*What to work on*. Please work out how many lines in the records below include the word "does", and reply with that number only.

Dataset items
------

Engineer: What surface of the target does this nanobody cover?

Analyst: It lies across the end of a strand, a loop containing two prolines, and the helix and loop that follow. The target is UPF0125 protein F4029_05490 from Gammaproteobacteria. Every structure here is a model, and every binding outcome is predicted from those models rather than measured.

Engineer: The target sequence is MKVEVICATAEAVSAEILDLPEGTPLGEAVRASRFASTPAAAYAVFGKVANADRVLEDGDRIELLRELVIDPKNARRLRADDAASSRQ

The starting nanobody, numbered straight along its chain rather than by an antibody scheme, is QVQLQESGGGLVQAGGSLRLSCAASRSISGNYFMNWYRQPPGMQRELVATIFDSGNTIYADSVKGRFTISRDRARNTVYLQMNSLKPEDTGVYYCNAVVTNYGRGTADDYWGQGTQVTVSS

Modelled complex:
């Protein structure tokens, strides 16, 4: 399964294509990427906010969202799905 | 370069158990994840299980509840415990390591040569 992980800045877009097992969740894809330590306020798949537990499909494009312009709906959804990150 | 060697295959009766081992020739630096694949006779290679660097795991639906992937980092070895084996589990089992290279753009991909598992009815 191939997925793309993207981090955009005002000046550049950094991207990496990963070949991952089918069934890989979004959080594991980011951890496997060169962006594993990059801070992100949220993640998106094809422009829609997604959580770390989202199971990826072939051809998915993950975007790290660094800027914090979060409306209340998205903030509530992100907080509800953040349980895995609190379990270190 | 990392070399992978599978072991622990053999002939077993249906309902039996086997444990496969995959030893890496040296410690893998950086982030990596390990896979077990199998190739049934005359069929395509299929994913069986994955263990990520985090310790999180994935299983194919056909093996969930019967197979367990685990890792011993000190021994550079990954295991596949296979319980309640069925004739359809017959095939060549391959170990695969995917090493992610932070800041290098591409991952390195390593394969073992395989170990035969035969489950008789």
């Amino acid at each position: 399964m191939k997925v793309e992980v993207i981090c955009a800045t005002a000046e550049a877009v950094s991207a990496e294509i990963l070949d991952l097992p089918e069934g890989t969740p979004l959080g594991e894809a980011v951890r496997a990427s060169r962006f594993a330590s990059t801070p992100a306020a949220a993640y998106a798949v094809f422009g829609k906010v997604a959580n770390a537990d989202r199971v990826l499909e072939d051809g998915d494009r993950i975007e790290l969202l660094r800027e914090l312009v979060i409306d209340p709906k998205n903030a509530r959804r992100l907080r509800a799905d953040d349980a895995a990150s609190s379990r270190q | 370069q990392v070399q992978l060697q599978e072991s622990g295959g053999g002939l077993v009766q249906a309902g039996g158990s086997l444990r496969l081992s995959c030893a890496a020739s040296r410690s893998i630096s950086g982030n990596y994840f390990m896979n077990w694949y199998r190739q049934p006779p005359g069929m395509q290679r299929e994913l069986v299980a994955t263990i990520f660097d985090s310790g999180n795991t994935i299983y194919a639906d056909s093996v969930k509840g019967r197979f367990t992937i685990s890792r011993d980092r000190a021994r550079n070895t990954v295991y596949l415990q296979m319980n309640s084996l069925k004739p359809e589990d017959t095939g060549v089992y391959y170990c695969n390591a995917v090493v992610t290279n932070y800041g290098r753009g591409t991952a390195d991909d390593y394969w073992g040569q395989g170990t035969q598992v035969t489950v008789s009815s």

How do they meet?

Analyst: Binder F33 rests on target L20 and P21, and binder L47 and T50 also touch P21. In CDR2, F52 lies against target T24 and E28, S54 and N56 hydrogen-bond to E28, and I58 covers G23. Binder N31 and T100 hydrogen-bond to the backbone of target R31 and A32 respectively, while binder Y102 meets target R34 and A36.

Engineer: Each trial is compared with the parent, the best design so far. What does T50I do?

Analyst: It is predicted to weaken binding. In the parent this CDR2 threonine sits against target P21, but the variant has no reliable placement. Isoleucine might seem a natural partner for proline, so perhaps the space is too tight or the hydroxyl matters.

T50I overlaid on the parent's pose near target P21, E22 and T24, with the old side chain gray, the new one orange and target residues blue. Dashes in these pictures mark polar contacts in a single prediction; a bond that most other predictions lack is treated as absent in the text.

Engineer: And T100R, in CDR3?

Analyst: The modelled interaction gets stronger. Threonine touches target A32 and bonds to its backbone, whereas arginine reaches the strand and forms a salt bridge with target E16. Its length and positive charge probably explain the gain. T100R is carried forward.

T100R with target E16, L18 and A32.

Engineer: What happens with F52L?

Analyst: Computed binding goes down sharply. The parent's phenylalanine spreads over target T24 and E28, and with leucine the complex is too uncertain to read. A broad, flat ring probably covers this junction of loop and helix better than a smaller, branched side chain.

------

*Task output*. 2